Si vous souhaitez simplement sous-définir chaque trame de données par un index existant dans les deux trames de données, vous pouvez le faire avec la fonction 'match', comme suit:
data_A[match(data_B$index, data_A$index, nomatch=0),]
data_B[match(data_A$index, data_B$index, nomatch=0),]
Ceci est cependant identique à:
data_A[data_A$index %in% data_B$index,]
data_B[data_B$index %in% data_A$index,]
Voici une démo:
# Set seed for reproducibility.
set.seed(1)
# Create two sample data sets.
data_A <- data.frame(index=sample(1:200, 90, rep=FALSE), value=runif(90))
data_B <- data.frame(index=sample(1:200, 120, rep=FALSE), value=runif(120))
# Subset data of each data frame by the index in the other.
t_A <- data_A[match(data_B$index, data_A$index, nomatch=0),]
t_B <- data_B[match(data_A$index, data_B$index, nomatch=0),]
# Make sure they match.
data.frame(t_A[order(t_A$index),], t_B[order(t_B$index),])[1:20,]
# index value index.1 value.1
# 27 3 0.7155661 3 0.65887761
# 10 12 0.6049333 12 0.14362694
# 88 14 0.7410786 14 0.42021589
# 56 15 0.4525708 15 0.78101754
# 38 18 0.2075451 18 0.70277874
# 24 23 0.4314737 23 0.78218212
# 34 32 0.1734423 32 0.85508236
# 22 38 0.7317925 38 0.56426384
# 84 39 0.3913593 39 0.09485786
# 5 40 0.7789147 40 0.31248966
# 74 43 0.7799849 43 0.10910096
# 71 45 0.2847905 45 0.26787813
# 57 46 0.1751268 46 0.17719454
# 25 48 0.1482116 48 0.99607737
# 81 53 0.6304141 53 0.26721208
# 60 58 0.8645449 58 0.96920881
# 30 59 0.6401010 59 0.67371223
# 75 61 0.8806190 61 0.69882454
# 63 64 0.3287773 64 0.36918946
# 19 70 0.9240745 70 0.11350771
Vraiment compréhensible par l'homme exemple (comme c'est la première fois que j'utilise% en%), comment comparer deux trames de données et ne conserver que les lignes contenant les mêmes valeurs dans une colonne spécifique:
# Set seed for reproducibility.
set.seed(1)
# Create two sample data frames.
data_A <- data.frame(id=c(1,2,3), value=c(1,2,3))
data_B <- data.frame(id=c(1,2,3,4), value=c(5,6,7,8))

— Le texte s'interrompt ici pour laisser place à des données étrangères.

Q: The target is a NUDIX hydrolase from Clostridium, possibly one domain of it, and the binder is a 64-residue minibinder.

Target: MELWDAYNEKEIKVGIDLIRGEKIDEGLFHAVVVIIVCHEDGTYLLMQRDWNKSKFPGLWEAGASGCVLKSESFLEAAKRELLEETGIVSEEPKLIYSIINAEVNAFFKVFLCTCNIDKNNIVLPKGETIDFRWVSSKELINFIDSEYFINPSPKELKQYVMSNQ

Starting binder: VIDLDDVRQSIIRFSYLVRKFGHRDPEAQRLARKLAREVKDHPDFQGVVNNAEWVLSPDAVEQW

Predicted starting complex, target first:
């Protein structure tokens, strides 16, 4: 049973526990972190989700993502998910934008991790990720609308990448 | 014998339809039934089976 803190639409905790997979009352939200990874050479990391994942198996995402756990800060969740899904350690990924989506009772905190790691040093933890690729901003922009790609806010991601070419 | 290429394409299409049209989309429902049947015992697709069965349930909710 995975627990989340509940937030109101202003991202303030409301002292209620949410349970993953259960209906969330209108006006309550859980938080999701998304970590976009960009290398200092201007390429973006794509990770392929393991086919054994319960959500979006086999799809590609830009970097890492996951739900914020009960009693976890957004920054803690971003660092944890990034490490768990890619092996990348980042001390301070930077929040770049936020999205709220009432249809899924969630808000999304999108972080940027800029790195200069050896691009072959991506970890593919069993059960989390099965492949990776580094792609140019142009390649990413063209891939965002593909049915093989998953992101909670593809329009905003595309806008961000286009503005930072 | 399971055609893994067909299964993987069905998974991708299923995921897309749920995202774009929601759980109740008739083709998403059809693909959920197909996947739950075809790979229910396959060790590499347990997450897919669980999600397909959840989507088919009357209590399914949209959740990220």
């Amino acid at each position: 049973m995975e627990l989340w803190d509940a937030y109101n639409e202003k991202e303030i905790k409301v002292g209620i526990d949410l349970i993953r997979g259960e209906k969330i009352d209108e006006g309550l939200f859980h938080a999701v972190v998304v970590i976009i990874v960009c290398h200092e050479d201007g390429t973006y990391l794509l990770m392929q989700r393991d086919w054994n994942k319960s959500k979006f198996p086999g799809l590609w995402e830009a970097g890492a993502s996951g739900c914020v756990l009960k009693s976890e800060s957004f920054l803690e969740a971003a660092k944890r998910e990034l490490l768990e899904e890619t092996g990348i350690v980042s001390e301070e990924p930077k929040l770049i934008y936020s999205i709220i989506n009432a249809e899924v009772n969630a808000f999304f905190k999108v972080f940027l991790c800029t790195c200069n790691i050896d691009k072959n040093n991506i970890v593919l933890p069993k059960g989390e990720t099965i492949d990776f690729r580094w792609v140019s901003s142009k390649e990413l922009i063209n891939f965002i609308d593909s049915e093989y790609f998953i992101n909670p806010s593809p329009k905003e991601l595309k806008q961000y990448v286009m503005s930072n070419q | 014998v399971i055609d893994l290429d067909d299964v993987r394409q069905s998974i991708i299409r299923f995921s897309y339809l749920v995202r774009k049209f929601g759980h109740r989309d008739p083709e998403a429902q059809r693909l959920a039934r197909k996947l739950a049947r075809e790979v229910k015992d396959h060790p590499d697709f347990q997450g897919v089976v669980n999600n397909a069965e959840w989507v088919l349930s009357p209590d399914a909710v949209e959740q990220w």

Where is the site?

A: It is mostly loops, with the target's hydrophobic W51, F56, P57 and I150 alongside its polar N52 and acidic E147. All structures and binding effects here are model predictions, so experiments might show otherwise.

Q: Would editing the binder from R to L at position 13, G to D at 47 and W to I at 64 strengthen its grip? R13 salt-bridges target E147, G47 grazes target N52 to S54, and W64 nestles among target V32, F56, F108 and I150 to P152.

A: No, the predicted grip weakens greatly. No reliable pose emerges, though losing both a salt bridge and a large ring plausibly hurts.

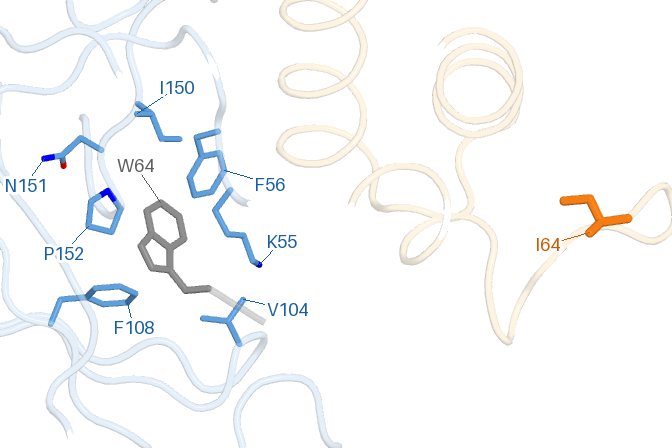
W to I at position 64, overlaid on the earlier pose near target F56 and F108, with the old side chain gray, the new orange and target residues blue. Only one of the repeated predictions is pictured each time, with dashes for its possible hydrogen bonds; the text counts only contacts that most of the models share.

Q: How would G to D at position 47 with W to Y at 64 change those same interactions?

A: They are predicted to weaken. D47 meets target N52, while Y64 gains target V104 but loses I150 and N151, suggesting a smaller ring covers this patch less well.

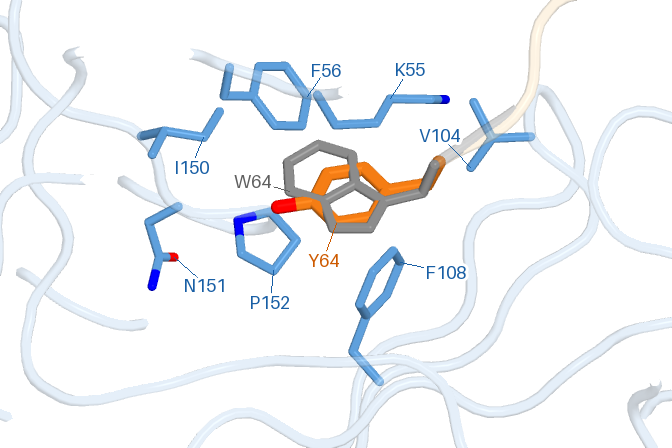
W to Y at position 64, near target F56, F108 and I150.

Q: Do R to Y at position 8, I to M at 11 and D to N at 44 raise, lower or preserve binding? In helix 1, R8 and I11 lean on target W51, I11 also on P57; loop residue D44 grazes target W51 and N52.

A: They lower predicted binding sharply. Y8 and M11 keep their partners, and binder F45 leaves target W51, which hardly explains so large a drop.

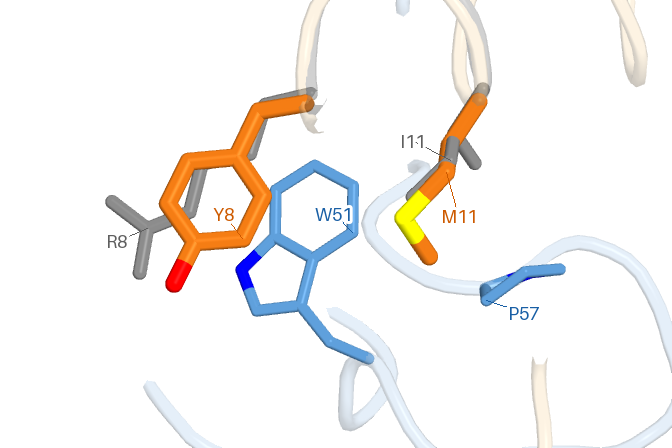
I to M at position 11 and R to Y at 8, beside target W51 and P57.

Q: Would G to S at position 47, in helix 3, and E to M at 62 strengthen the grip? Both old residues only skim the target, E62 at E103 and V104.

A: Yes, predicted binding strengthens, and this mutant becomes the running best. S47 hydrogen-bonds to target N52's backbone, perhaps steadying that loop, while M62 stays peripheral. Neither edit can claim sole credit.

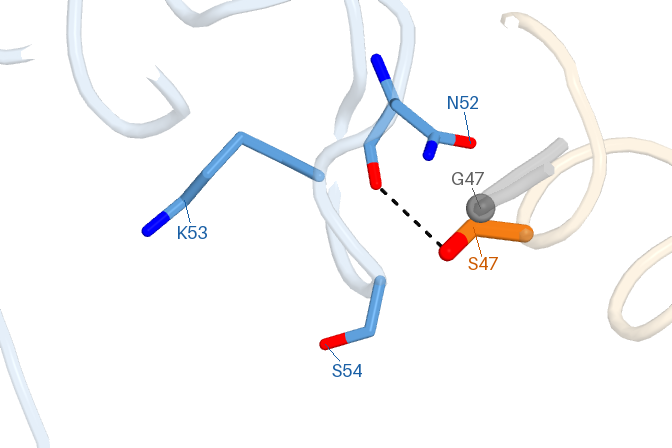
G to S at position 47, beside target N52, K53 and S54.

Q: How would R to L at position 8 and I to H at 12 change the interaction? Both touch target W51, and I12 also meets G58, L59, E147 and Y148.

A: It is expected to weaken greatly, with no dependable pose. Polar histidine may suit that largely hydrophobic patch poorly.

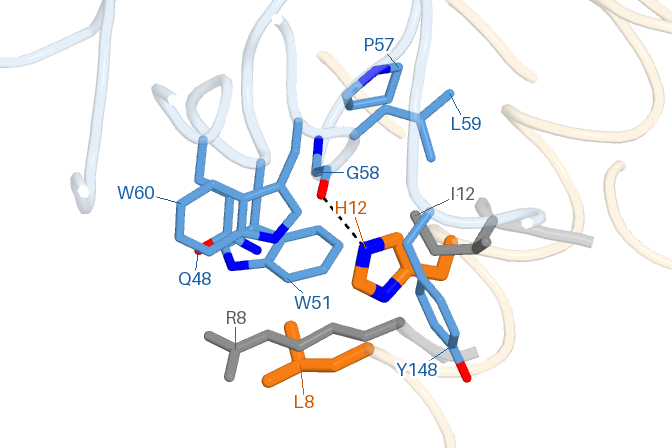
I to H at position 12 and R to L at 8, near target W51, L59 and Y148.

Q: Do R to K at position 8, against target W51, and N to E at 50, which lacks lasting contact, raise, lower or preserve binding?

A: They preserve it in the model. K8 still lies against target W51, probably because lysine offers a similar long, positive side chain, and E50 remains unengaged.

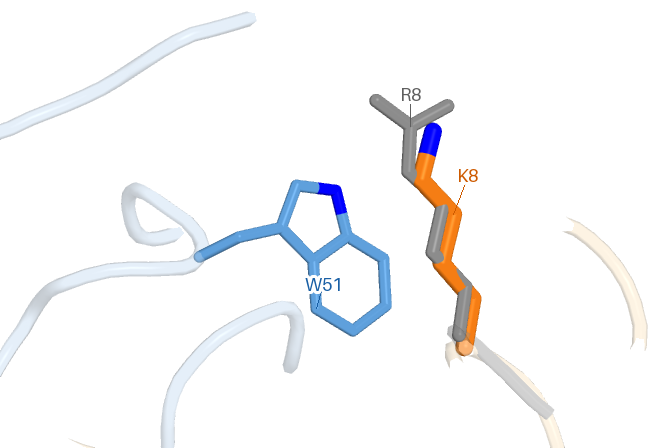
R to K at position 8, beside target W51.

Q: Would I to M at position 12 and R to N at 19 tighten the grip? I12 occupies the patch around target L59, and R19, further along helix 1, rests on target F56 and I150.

# compare data frames by specific columns and keep only
# the rows with equal values
data_A[data_A$id %in% data_B$id,] # will keep data in data_A
data_B[data_B$id %in% data_A$id,] # will keep data in data_b
Résultats:
> data_A[data_A$id %in% data_B$id,]
id value
1 1 1
2 2 2
3 3 3
> data_B[data_B$id %in% data_A$id,]
id value
1 1 5
2 2 6
3 3 7
Selon les commentaires de la publication d'origine, les fusions/jointures sont bien adaptées à ce problème. En particulier, une jointure interne ne renverra que les valeurs présentes dans les deux cadres de données, rendant inutile l'instruction setdiff
.
En utilisant les données de l'exemple de Dinre:
en base R:
cleanedA <- merge(data_A, data_B[, "index"], by = 1, sort = FALSE)
cleanedB <- merge(data_B, data_A[, "index"], by = 1, sort = FALSE)
tilisation du paquet dplyr:
library(dplyr)
cleanedA <- inner_join(data_A, data_B %>% select(index))
cleanedB <- inner_join(data_B, data_A %>% select(index))
Pour conserver les données sous forme de deux tables distinctes, chacune contenant uniquement ses propres variables, cela permet de sous-définir la table non désirée sur sa seule variable d'index avant la jointure. Ensuite, aucune nouvelle variable n'est ajoutée à la table résultante.